* Aim of the task
Leave out the pictures, and retype the remaining data exactly.

[Dataset records]
============

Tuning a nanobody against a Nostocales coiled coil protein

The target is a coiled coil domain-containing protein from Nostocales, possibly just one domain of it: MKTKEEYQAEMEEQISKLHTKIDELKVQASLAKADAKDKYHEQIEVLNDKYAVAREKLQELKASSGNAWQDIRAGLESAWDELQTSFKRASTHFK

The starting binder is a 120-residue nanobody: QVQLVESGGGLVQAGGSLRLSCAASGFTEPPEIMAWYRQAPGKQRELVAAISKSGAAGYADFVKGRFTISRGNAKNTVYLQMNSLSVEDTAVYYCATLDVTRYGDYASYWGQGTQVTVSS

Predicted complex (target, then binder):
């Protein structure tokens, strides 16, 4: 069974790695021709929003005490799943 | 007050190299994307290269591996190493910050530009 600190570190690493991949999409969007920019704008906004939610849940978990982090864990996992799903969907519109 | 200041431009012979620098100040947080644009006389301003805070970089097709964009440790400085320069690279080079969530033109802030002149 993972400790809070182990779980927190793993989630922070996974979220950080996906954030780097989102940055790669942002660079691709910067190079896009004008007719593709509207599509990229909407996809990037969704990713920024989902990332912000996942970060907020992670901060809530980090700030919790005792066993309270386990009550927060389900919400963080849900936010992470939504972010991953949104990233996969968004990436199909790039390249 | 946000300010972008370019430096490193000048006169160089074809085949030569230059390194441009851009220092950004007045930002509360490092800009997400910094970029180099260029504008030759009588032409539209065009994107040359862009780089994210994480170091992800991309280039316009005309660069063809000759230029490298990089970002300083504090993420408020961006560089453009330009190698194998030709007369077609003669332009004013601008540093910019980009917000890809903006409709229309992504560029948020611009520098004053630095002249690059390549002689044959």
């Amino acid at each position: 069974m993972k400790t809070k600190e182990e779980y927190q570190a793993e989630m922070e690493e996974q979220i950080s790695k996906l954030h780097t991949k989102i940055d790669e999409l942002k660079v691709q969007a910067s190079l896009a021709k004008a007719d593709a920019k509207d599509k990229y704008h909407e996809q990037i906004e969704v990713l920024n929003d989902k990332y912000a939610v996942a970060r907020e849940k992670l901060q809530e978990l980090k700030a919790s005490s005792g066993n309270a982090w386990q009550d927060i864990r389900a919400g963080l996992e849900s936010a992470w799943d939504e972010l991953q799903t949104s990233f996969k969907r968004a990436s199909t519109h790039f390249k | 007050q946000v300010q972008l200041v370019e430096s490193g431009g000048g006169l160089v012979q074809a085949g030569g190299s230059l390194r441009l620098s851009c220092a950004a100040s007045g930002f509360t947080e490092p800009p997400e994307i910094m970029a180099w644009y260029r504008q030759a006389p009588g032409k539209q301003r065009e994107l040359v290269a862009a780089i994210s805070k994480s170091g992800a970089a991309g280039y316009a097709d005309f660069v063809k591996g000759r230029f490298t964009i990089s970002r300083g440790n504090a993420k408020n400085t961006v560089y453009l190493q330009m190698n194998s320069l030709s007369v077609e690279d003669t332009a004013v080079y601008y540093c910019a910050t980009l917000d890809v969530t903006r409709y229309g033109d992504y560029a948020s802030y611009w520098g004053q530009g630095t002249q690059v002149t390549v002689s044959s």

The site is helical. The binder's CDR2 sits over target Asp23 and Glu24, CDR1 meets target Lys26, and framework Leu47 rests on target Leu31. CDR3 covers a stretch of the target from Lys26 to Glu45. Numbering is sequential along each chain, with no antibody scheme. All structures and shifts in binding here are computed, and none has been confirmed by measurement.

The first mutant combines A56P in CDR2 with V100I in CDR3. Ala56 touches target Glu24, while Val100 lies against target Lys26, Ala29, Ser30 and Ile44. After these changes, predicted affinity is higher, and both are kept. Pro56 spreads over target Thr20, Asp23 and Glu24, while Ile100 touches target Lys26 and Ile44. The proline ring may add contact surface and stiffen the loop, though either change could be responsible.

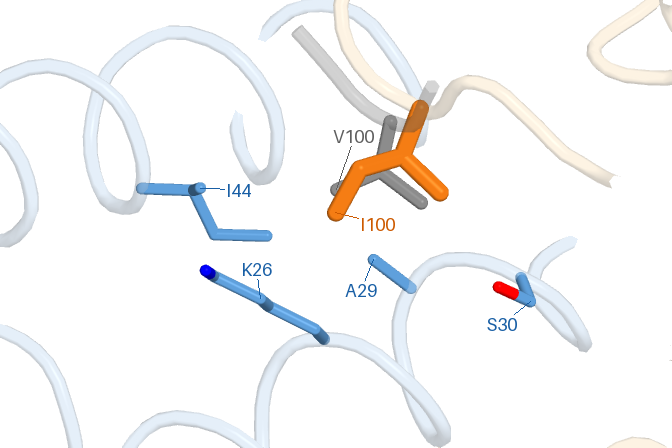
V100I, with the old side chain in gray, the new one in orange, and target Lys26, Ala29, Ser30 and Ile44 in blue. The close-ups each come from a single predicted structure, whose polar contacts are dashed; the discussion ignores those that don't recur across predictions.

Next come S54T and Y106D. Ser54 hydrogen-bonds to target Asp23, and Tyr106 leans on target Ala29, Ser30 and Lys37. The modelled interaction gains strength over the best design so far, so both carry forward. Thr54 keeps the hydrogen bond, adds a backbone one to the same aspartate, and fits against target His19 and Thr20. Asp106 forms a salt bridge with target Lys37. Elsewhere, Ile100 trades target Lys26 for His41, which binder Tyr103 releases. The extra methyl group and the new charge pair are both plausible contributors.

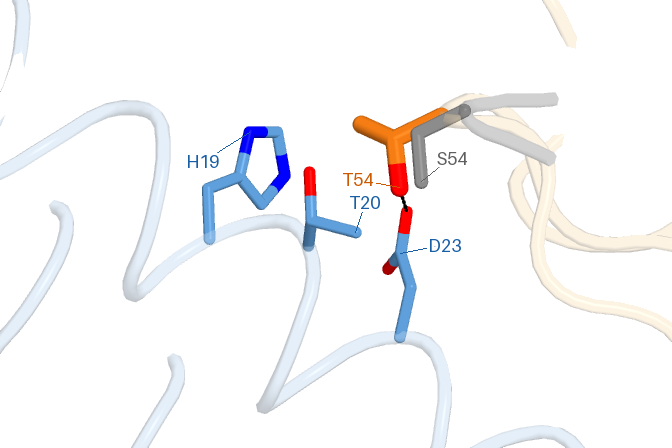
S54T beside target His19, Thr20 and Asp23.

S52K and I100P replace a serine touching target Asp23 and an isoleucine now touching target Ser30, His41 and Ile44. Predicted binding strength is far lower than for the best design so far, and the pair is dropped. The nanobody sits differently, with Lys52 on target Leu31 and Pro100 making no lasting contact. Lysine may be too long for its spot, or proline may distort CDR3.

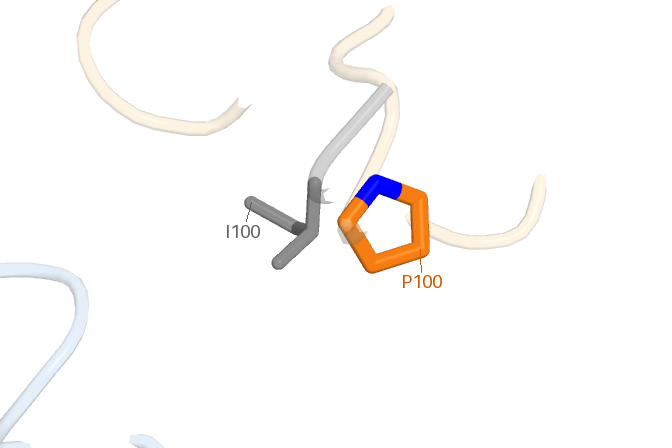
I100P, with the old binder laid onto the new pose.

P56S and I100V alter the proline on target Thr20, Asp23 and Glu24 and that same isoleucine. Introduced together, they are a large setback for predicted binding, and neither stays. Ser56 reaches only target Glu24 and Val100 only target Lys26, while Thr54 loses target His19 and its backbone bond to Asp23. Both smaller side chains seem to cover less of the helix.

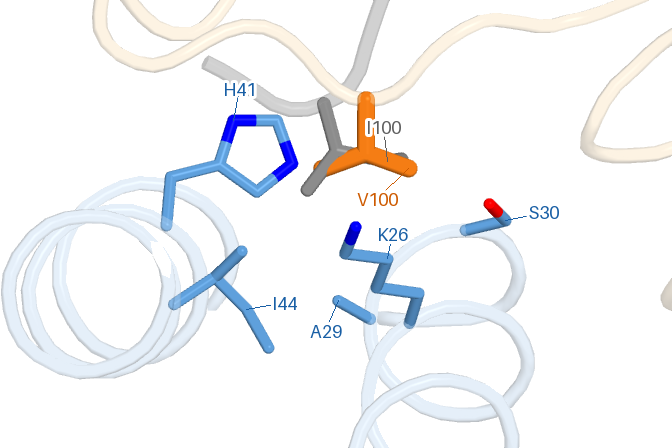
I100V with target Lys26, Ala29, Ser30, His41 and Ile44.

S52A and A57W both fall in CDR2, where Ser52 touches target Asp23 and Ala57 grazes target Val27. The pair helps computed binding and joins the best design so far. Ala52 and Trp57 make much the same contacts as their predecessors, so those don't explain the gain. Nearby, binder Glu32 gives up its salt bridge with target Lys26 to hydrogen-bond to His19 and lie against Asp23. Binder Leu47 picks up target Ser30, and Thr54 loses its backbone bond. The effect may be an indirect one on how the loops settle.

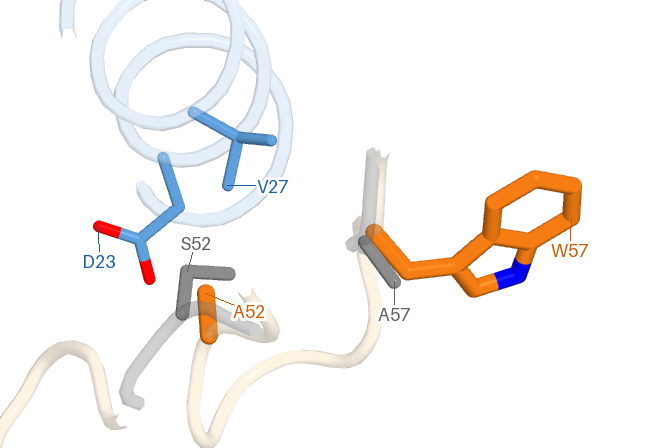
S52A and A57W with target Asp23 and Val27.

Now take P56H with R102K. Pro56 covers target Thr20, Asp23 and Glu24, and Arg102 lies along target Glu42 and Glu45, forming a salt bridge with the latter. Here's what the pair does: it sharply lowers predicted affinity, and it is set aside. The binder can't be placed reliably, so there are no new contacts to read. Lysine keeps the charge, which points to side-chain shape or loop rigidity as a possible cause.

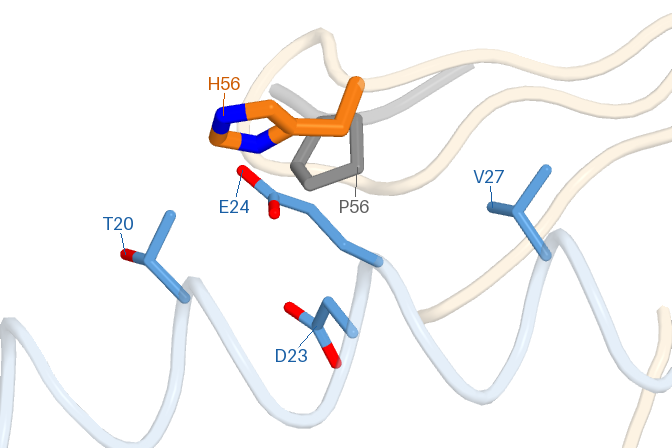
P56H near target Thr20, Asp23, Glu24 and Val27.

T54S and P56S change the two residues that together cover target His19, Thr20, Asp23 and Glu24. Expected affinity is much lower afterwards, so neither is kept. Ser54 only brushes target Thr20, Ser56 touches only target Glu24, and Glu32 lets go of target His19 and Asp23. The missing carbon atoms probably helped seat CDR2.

============

* Task output
Tuning a nanobody against a Nostocales coiled coil protein

The target is a coiled coil domain-containing protein from Nostocales, possibly just one domain of it: MKTKEEYQAEMEEQISKLHTKIDELKVQASLAKADAKDKYHEQIEVLNDKYAVAREKLQELKASSGNAWQDIRAGLESAWDELQTSFKRASTHFK

The starting binder is a 120-residue nanobody: QVQLVESGGGLVQAGGSLRLSCAASGFTEPPEIMAWYRQAPGKQRELVAAISKSGAAGYADFVKGRFTISRGNAKNTVYLQMNSLSVEDTAVYYCATLDVTRYGDYASYWGQGTQVTVSS

Predicted complex (target, then binder):
């Protein structure tokens, strides 16, 4: 069974790695021709929003005490799943 | 007050190299994307290269591996190493910050530009 600190570190690493991949999409969007920019704008906004939610849940978990982090864990996992799903969907519109 | 200041431009012979620098100040947080644009006389301003805070970089097709964009440790400085320069690279080079969530033109802030002149 993972400790809070182990779980927190793993989630922070996974979220950080996906954030780097989102940055790669942002660079691709910067190079896009004008007719593709509207599509990229909407996809990037969704990713920024989902990332912000996942970060907020992670901060809530980090700030919790005792066993309270386990009550927060389900919400963080849900936010992470939504972010991953949104990233996969968004990436199909790039390249 | 946000300010972008370019430096490193000048006169160089074809085949030569230059390194441009851009220092950004007045930002509360490092800009997400910094970029180099260029504008030759009588032409539209065009994107040359862009780089994210994480170091992800991309280039316009005309660069063809000759230029490298990089970002300083504090993420408020961006560089453009330009190698194998030709007369077609003669332009004013601008540093910019980009917000890809903006409709229309992504560029948020611009520098004053630095002249690059390549002689044959």
């Amino acid at each position: 069974m993972k400790t809070k600190e182990e779980y927190q570190a793993e989630m922070e690493e996974q979220i950080s790695k996906l954030h780097t991949k989102i940055d790669e999409l942002k660079v691709q969007a910067s190079l896009a021709k004008a007719d593709a920019k509207d599509k990229y704008h909407e996809q990037i906004e969704v990713l920024n929003d989902k990332y912000a939610v996942a970060r907020e849940k992670l901060q809530e978990l980090k700030a919790s005490s005792g066993n309270a982090w386990q009550d927060i864990r389900a919400g963080l996992e849900s936010a992470w799943d939504e972010l991953q799903t949104s990233f996969k969907r968004a990436s199909t519109h790039f390249k | 007050q946000v300010q972008l200041v370019e430096s490193g431009g000048g006169l160089v012979q074809a085949g030569g190299s230059l390194r441009l620098s851009c220092a950004a100040s007045g930002f509360t947080e490092p800009p997400e994307i910094m970029a180099w644009y260029r504008q030759a006389p009588g032409k539209q301003r065009e994107l040359v290269a862009a780089i994210s805070k994480s170091g992800a970089a991309g280039y316009a097709d005309f660069v063809k591996g000759r230029f490298t964009i990089s970002r300083g440790n504090a993420k408020n400085t961006v560089y453009l190493q330009m190698n194998s320069l030709s007369v077609e690279d003669t332009a004013v080079y601008y540093c910019a910050t980009l917000d890809v969530t903006r409709y229309g033109d992504y560029a948020s802030y611009w520098g004053q530009g630095t002249q690059v002149t390549v002689s044959s």

The site is helical. The binder's CDR2 sits over target Asp23 and Glu24, CDR1 meets target Lys26, and framework Leu47 rests on target Leu31. CDR3 covers a stretch of the target from Lys26 to Glu45. Numbering is sequential along each chain, with no antibody scheme. All structures and shifts in binding here are computed, and none has been confirmed by measurement.

The first mutant combines A56P in CDR2 with V100I in CDR3. Ala56 touches target Glu24, while Val100 lies against target Lys26, Ala29, Ser30 and Ile44. After these changes, predicted affinity is higher, and both are kept. Pro56 spreads over target Thr20, Asp23 and Glu24, while Ile100 touches target Lys26 and Ile44. The proline ring may add contact surface and stiffen the loop, though either change could be responsible.

V100I, with the old side chain in gray, the new one in orange, and target Lys26, Ala29, Ser30 and Ile44 in blue. The close-ups each come from a single predicted structure, whose polar contacts are dashed; the discussion ignores those that don't recur across predictions.

Next come S54T and Y106D. Ser54 hydrogen-bonds to target Asp23, and Tyr106 leans on target Ala29, Ser30 and Lys37. The modelled interaction gains strength over the best design so far, so both carry forward. Thr54 keeps the hydrogen bond, adds a backbone one to the same aspartate, and fits against target His19 and Thr20. Asp106 forms a salt bridge with target Lys37. Elsewhere, Ile100 trades target Lys26 for His41, which binder Tyr103 releases. The extra methyl group and the new charge pair are both plausible contributors.

S54T beside target His19, Thr20 and Asp23.

S52K and I100P replace a serine touching target Asp23 and an isoleucine now touching target Ser30, His41 and Ile44. Predicted binding strength is far lower than for the best design so far, and the pair is dropped. The nanobody sits differently, with Lys52 on target Leu31 and Pro100 making no lasting contact. Lysine may be too long for its spot, or proline may distort CDR3.

I100P, with the old binder laid onto the new pose.

P56S and I100V alter the proline on target Thr20, Asp23 and Glu24 and that same isoleucine. Introduced together, they are a large setback for predicted binding, and neither stays. Ser56 reaches only target Glu24 and Val100 only target Lys26, while Thr54 loses target His19 and its backbone bond to Asp23. Both smaller side chains seem to cover less of the helix.

I100V with target Lys26, Ala29, Ser30, His41 and Ile44.

S52A and A57W both fall in CDR2, where Ser52 touches target Asp23 and Ala57 grazes target Val27. The pair helps computed binding and joins the best design so far. Ala52 and Trp57 make much the same contacts as their predecessors, so those don't explain the gain. Nearby, binder Glu32 gives up its salt bridge with target Lys26 to hydrogen-bond to His19 and lie against Asp23. Binder Leu47 picks up target Ser30, and Thr54 loses its backbone bond. The effect may be an indirect one on how the loops settle.

S52A and A57W with target Asp23 and Val27.

Now take P56H with R102K. Pro56 covers target Thr20, Asp23 and Glu24, and Arg102 lies along target Glu42 and Glu45, forming a salt bridge with the latter. Here's what the pair does: it sharply lowers predicted affinity, and it is set aside. The binder can't be placed reliably, so there are no new contacts to read. Lysine keeps the charge, which points to side-chain shape or loop rigidity as a possible cause.

P56H near target Thr20, Asp23, Glu24 and Val27.

T54S and P56S change the two residues that together cover target His19, Thr20, Asp23 and Glu24. Expected affinity is much lower afterwards, so neither is kept. Ser54 only brushes target Thr20, Ser56 touches only target Glu24, and Glu32 lets go of target His19 and Asp23. The missing carbon atoms probably helped seat CDR2.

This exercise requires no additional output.